* Task prompt: The expected output is the first line of the data below and every line after it, up to and including the line containing "In silico complex, binder", each reproduced exactly.

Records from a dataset
►
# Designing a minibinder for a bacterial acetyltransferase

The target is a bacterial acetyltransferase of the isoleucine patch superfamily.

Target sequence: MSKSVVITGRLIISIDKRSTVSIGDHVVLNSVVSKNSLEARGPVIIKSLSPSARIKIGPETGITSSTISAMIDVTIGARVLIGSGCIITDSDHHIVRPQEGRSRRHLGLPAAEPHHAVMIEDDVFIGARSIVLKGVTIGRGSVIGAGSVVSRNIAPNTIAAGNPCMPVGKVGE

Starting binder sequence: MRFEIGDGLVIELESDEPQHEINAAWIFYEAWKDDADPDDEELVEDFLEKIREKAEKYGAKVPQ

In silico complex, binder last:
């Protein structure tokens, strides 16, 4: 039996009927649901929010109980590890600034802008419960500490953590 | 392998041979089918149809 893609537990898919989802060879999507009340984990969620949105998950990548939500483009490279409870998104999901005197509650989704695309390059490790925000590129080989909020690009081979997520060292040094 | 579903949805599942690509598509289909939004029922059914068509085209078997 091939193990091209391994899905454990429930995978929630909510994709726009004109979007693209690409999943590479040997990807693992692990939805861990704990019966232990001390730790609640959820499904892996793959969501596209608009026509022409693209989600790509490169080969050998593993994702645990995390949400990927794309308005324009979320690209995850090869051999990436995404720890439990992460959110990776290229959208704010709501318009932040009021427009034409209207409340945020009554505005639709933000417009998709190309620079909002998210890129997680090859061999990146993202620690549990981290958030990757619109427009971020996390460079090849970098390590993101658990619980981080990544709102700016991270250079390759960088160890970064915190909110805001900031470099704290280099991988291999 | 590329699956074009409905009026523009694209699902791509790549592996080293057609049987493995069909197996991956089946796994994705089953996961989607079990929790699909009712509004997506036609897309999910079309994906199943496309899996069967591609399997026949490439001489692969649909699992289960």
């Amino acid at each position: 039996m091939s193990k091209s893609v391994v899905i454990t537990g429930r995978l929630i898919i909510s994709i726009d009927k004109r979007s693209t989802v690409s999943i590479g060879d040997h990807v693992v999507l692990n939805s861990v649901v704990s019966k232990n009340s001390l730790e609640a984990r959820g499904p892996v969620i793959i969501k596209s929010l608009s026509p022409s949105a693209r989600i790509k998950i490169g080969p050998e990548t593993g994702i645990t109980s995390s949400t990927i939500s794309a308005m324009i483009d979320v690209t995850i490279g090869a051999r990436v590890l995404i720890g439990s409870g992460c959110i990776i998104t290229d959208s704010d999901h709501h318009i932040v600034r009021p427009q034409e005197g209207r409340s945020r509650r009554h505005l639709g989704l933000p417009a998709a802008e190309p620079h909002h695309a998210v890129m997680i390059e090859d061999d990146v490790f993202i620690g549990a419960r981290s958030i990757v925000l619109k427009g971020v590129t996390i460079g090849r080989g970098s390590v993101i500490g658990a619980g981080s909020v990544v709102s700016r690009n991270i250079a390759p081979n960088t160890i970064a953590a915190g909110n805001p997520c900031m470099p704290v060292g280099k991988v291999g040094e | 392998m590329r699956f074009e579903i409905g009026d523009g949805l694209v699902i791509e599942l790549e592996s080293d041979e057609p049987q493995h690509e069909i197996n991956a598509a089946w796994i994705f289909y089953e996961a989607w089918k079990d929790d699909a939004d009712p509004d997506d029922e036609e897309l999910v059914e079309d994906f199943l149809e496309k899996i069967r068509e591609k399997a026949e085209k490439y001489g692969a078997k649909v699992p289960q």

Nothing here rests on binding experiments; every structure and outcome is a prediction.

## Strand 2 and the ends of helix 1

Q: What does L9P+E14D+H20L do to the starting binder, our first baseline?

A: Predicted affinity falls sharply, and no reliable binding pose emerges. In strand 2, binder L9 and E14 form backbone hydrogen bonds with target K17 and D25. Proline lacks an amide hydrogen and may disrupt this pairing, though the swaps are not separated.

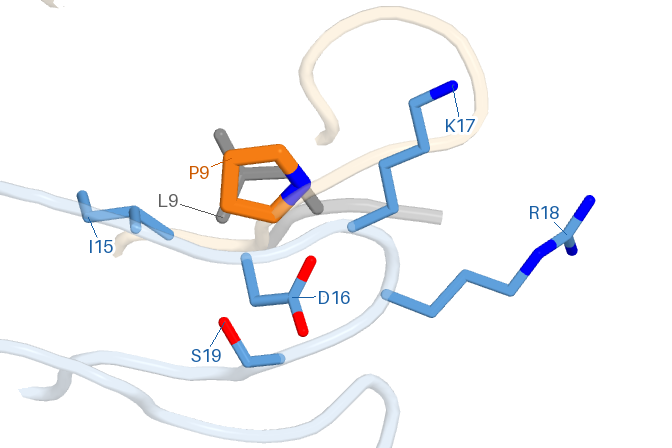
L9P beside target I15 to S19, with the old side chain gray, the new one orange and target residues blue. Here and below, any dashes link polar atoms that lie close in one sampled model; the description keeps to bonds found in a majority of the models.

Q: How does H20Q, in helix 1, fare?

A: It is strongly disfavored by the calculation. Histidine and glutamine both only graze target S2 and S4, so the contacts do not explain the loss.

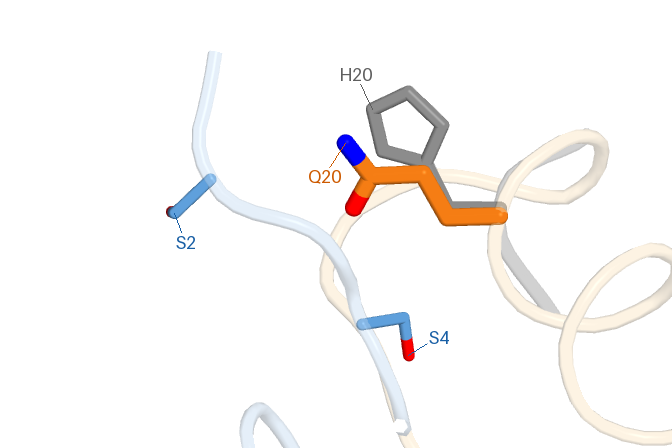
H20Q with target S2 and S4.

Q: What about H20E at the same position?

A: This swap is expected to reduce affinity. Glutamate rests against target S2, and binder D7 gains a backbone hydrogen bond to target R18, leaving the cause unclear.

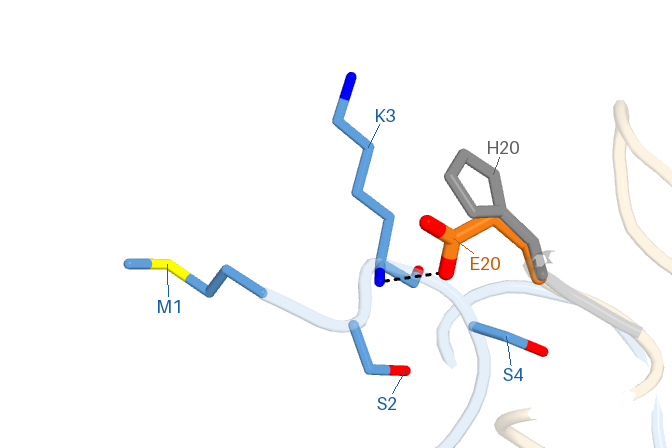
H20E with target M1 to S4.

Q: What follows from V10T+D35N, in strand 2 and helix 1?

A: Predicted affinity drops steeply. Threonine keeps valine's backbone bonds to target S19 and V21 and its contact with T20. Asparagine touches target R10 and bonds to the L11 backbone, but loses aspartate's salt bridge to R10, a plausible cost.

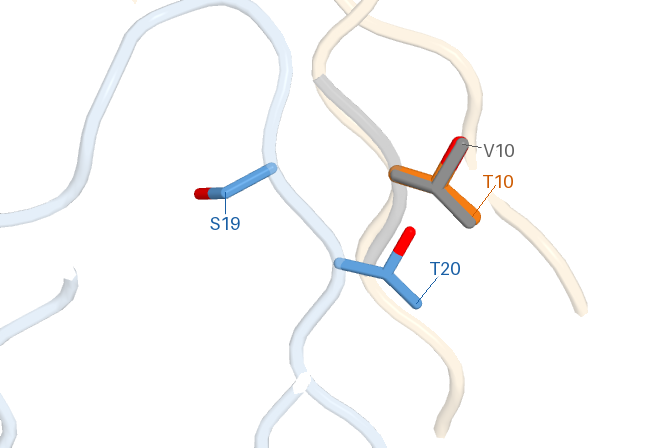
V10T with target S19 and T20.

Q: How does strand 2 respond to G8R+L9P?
◄
* Answer to this task:
# Designing a minibinder for a bacterial acetyltransferase

The target is a bacterial acetyltransferase of the isoleucine patch superfamily.

Target sequence: MSKSVVITGRLIISIDKRSTVSIGDHVVLNSVVSKNSLEARGPVIIKSLSPSARIKIGPETGITSSTISAMIDVTIGARVLIGSGCIITDSDHHIVRPQEGRSRRHLGLPAAEPHHAVMIEDDVFIGARSIVLKGVTIGRGSVIGAGSVVSRNIAPNTIAAGNPCMPVGKVGE

Starting binder sequence: MRFEIGDGLVIELESDEPQHEINAAWIFYEAWKDDADPDDEELVEDFLEKIREKAEKYGAKVPQ

In silico complex, binder last:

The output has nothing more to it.